Saved entries:

- Opening Delimiter -

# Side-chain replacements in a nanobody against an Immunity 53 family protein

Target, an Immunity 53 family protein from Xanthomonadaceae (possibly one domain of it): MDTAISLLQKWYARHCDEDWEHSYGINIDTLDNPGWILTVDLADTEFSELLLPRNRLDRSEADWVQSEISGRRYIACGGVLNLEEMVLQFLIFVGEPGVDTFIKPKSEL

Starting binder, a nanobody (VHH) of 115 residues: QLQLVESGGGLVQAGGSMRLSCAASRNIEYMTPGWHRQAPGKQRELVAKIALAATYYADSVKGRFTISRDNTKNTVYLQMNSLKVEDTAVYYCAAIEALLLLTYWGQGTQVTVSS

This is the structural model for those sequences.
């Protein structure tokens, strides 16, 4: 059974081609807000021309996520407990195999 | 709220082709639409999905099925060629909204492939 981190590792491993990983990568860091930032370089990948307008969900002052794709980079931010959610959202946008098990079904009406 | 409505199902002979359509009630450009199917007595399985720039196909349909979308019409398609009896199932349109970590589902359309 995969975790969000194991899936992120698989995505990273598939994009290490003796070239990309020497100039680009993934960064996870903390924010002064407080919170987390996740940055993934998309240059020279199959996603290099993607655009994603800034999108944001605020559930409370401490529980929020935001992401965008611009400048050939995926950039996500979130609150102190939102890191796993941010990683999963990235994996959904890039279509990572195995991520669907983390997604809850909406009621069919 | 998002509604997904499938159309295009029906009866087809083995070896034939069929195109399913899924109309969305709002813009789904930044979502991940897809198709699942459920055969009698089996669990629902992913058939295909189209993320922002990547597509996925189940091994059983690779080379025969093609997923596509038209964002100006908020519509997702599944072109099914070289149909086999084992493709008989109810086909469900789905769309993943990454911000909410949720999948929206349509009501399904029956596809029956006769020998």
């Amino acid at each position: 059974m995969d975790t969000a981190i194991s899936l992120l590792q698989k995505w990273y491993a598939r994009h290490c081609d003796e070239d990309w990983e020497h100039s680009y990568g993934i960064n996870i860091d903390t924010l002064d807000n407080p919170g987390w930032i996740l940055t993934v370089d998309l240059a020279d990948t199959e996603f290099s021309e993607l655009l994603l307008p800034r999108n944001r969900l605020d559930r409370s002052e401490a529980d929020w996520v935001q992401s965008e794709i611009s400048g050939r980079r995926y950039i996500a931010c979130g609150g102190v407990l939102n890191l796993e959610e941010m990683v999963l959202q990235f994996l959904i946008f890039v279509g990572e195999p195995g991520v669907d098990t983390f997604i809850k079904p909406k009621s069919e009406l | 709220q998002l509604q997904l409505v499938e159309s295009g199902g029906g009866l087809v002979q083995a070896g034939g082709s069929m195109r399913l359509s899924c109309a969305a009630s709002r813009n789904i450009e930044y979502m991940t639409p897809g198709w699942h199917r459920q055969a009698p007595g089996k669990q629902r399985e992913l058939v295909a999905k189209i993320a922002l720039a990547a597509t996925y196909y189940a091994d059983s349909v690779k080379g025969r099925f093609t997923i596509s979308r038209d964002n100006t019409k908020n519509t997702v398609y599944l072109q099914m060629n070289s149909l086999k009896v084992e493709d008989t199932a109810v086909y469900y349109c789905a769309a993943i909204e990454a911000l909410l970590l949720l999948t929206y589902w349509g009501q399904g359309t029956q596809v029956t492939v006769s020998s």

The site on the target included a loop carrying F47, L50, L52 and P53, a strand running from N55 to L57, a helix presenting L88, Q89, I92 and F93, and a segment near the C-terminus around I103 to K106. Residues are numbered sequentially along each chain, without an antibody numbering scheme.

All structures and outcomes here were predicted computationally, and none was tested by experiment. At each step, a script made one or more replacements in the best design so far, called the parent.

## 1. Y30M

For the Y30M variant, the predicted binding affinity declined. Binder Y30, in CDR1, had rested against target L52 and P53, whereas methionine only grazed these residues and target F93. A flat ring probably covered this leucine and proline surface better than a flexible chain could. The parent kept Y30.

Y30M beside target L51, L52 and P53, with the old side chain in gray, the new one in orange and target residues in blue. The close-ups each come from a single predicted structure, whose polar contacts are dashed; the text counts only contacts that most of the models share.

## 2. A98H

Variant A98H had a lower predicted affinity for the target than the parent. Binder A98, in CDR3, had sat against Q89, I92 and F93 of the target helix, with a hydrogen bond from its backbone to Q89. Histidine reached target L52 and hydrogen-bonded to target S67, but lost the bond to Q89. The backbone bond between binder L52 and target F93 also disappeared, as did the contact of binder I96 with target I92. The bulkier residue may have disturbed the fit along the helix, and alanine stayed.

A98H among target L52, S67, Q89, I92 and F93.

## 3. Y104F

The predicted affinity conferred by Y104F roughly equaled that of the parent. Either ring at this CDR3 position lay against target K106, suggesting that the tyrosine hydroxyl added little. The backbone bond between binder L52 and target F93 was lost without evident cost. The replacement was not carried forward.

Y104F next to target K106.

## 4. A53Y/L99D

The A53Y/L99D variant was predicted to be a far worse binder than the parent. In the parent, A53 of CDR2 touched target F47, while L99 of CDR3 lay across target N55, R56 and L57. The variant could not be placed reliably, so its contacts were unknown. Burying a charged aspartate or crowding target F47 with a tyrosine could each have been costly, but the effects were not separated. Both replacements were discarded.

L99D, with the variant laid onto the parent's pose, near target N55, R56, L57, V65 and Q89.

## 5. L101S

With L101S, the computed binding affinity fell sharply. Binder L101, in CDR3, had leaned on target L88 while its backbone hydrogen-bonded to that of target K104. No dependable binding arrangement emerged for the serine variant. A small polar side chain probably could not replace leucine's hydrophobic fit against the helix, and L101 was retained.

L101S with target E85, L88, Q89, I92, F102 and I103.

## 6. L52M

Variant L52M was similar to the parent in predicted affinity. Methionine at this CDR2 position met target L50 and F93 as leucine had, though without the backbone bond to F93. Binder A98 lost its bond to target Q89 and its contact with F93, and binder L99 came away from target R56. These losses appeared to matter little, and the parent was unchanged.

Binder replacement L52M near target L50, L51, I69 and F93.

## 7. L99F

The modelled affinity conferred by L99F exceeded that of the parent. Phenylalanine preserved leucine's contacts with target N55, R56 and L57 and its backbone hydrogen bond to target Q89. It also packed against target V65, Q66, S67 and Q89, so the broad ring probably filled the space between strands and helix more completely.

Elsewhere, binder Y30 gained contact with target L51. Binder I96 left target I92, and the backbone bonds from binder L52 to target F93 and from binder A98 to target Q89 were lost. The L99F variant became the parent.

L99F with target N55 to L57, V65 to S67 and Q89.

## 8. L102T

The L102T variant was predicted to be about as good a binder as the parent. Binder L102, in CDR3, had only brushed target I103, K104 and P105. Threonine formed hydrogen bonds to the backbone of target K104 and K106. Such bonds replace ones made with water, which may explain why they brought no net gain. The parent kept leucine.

- Closing Delimiter -

EXERCISE AIM:
The range runs from the line above containing "Binder replacement L52M" to the line containing "Elsewhere, binder Y30", inclusive. Restate those lines word for word and no others.

THE COMPLETED TASK:
Binder replacement L52M near target L50, L51, I69 and F93.

## 7. L99F

The modelled affinity conferred by L99F exceeded that of the parent. Phenylalanine preserved leucine's contacts with target N55, R56 and L57 and its backbone hydrogen bond to target Q89. It also packed against target V65, Q66, S67 and Q89, so the broad ring probably filled the space between strands and helix more completely.

Elsewhere, binder Y30 gained contact with target L51. Binder I96 left target I92, and the backbone bonds from binder L52 to target F93 and from binder A98 to target Q89 were lost. The L99F variant became the parent.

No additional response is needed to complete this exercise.